Problem description: Go through the records and transcribe them exactly, passing over any picture.

Records drawn from a dataset
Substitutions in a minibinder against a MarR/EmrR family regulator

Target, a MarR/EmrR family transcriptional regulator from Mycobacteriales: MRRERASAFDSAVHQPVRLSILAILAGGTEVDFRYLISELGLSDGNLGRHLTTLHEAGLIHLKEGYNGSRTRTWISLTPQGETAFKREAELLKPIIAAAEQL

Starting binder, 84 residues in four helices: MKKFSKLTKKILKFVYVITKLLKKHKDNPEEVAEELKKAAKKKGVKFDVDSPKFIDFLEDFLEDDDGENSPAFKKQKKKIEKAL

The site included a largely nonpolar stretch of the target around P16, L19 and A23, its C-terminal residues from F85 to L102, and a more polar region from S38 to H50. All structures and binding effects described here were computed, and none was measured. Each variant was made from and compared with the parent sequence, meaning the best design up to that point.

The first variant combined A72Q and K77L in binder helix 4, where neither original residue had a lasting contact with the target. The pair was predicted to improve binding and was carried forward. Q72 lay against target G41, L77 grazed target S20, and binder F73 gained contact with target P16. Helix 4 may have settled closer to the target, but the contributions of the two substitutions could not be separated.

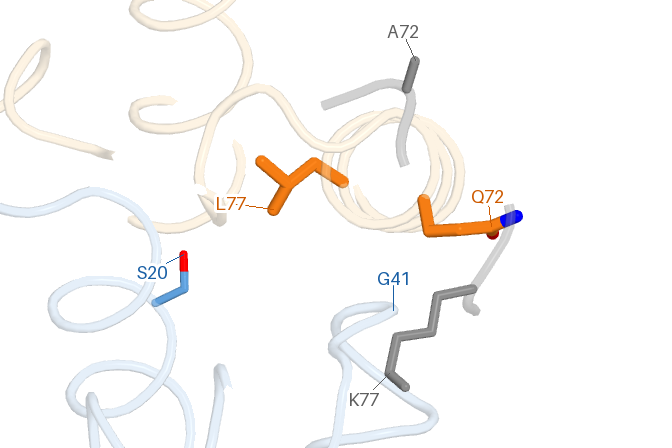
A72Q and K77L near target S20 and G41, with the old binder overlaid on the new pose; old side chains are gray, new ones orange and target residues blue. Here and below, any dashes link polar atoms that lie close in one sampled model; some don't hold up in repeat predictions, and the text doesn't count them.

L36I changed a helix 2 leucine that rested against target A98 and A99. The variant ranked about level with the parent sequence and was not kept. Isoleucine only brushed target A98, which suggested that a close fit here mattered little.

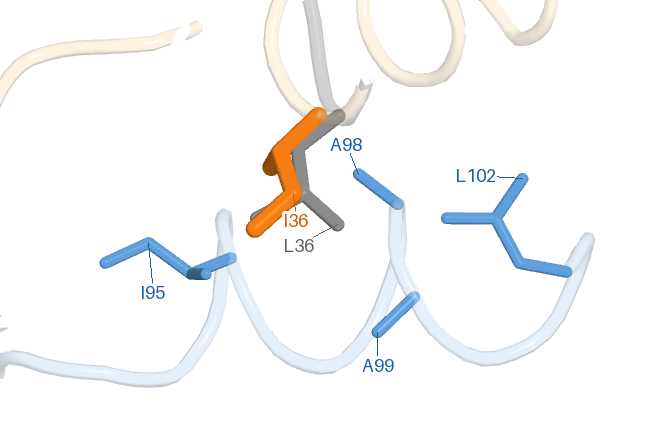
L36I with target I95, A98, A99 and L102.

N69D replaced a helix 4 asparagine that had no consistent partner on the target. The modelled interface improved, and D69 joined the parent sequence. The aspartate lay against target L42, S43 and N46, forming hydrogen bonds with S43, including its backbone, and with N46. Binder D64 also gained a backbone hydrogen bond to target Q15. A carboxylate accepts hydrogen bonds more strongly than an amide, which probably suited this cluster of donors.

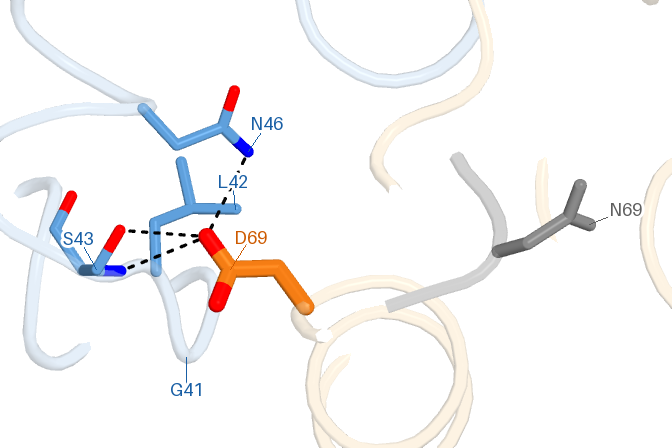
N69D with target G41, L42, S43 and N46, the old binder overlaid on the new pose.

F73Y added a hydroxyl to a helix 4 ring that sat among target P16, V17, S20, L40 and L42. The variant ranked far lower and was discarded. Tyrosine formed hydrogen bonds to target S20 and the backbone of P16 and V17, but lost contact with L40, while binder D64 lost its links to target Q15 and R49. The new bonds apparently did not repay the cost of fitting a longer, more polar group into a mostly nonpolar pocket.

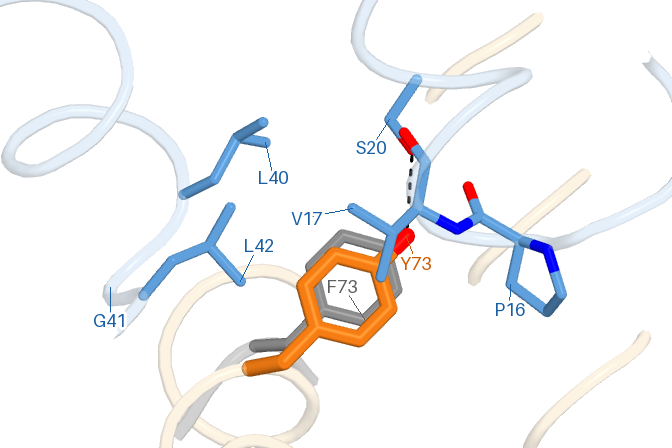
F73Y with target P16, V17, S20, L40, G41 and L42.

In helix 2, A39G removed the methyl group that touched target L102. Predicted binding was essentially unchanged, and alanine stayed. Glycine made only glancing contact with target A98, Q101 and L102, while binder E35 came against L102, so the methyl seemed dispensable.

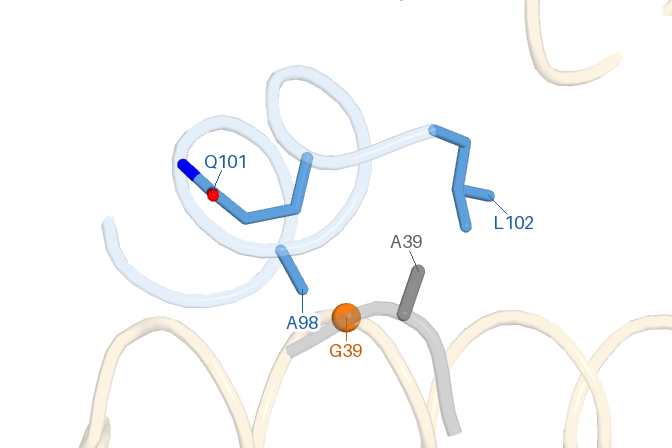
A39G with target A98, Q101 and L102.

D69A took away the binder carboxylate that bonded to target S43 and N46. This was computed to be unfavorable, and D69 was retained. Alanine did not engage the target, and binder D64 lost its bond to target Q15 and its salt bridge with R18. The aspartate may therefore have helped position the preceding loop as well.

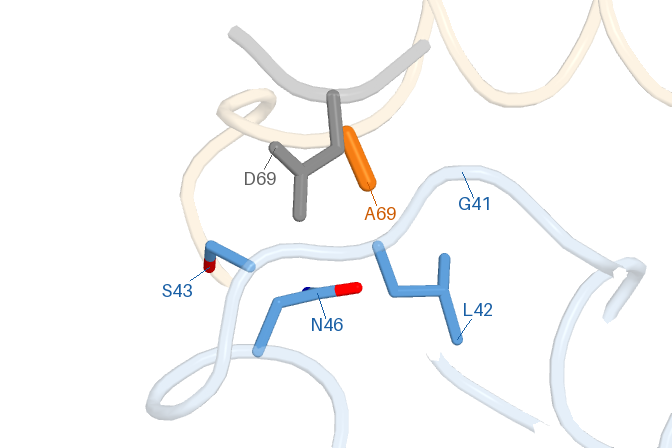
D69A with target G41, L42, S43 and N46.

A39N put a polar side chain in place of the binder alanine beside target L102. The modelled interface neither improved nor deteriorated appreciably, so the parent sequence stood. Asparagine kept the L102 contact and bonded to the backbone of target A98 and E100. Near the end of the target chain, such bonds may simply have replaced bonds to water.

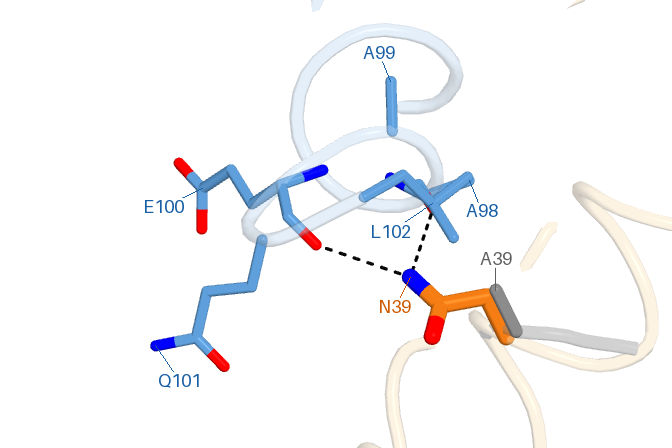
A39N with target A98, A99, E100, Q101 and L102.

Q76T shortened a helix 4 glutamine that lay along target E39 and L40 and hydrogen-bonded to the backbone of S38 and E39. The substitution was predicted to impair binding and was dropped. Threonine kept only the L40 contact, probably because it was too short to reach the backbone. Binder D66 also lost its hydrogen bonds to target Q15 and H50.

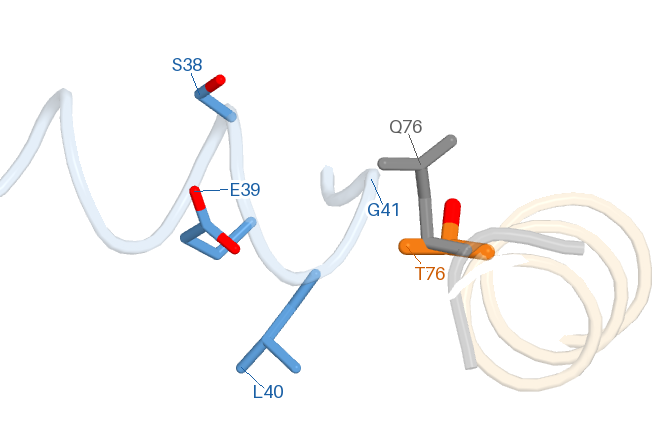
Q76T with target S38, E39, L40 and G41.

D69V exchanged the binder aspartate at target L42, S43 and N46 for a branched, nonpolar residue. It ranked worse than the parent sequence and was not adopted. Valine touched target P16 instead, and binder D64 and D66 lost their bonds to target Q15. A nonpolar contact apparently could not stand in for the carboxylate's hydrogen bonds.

Task solution:
Substitutions in a minibinder against a MarR/EmrR family regulator

Target, a MarR/EmrR family transcriptional regulator from Mycobacteriales: MRRERASAFDSAVHQPVRLSILAILAGGTEVDFRYLISELGLSDGNLGRHLTTLHEAGLIHLKEGYNGSRTRTWISLTPQGETAFKREAELLKPIIAAAEQL

Starting binder, 84 residues in four helices: MKKFSKLTKKILKFVYVITKLLKKHKDNPEEVAEELKKAAKKKGVKFDVDSPKFIDFLEDFLEDDDGENSPAFKKQKKKIEKAL

The site included a largely nonpolar stretch of the target around P16, L19 and A23, its C-terminal residues from F85 to L102, and a more polar region from S38 to H50. All structures and binding effects described here were computed, and none was measured. Each variant was made from and compared with the parent sequence, meaning the best design up to that point.

The first variant combined A72Q and K77L in binder helix 4, where neither original residue had a lasting contact with the target. The pair was predicted to improve binding and was carried forward. Q72 lay against target G41, L77 grazed target S20, and binder F73 gained contact with target P16. Helix 4 may have settled closer to the target, but the contributions of the two substitutions could not be separated.

A72Q and K77L near target S20 and G41, with the old binder overlaid on the new pose; old side chains are gray, new ones orange and target residues blue. Here and below, any dashes link polar atoms that lie close in one sampled model; some don't hold up in repeat predictions, and the text doesn't count them.

L36I changed a helix 2 leucine that rested against target A98 and A99. The variant ranked about level with the parent sequence and was not kept. Isoleucine only brushed target A98, which suggested that a close fit here mattered little.

L36I with target I95, A98, A99 and L102.

N69D replaced a helix 4 asparagine that had no consistent partner on the target. The modelled interface improved, and D69 joined the parent sequence. The aspartate lay against target L42, S43 and N46, forming hydrogen bonds with S43, including its backbone, and with N46. Binder D64 also gained a backbone hydrogen bond to target Q15. A carboxylate accepts hydrogen bonds more strongly than an amide, which probably suited this cluster of donors.

N69D with target G41, L42, S43 and N46, the old binder overlaid on the new pose.

F73Y added a hydroxyl to a helix 4 ring that sat among target P16, V17, S20, L40 and L42. The variant ranked far lower and was discarded. Tyrosine formed hydrogen bonds to target S20 and the backbone of P16 and V17, but lost contact with L40, while binder D64 lost its links to target Q15 and R49. The new bonds apparently did not repay the cost of fitting a longer, more polar group into a mostly nonpolar pocket.

F73Y with target P16, V17, S20, L40, G41 and L42.

In helix 2, A39G removed the methyl group that touched target L102. Predicted binding was essentially unchanged, and alanine stayed. Glycine made only glancing contact with target A98, Q101 and L102, while binder E35 came against L102, so the methyl seemed dispensable.

A39G with target A98, Q101 and L102.

D69A took away the binder carboxylate that bonded to target S43 and N46. This was computed to be unfavorable, and D69 was retained. Alanine did not engage the target, and binder D64 lost its bond to target Q15 and its salt bridge with R18. The aspartate may therefore have helped position the preceding loop as well.

D69A with target G41, L42, S43 and N46.

A39N put a polar side chain in place of the binder alanine beside target L102. The modelled interface neither improved nor deteriorated appreciably, so the parent sequence stood. Asparagine kept the L102 contact and bonded to the backbone of target A98 and E100. Near the end of the target chain, such bonds may simply have replaced bonds to water.

A39N with target A98, A99, E100, Q101 and L102.

Q76T shortened a helix 4 glutamine that lay along target E39 and L40 and hydrogen-bonded to the backbone of S38 and E39. The substitution was predicted to impair binding and was dropped. Threonine kept only the L40 contact, probably because it was too short to reach the backbone. Binder D66 also lost its hydrogen bonds to target Q15 and H50.

Q76T with target S38, E39, L40 and G41.

D69V exchanged the binder aspartate at target L42, S43 and N46 for a branched, nonpolar residue. It ranked worse than the parent sequence and was not adopted. Valine touched target P16 instead, and binder D64 and D66 lost their bonds to target Q15. A nonpolar contact apparently could not stand in for the carboxylate's hydrogen bonds.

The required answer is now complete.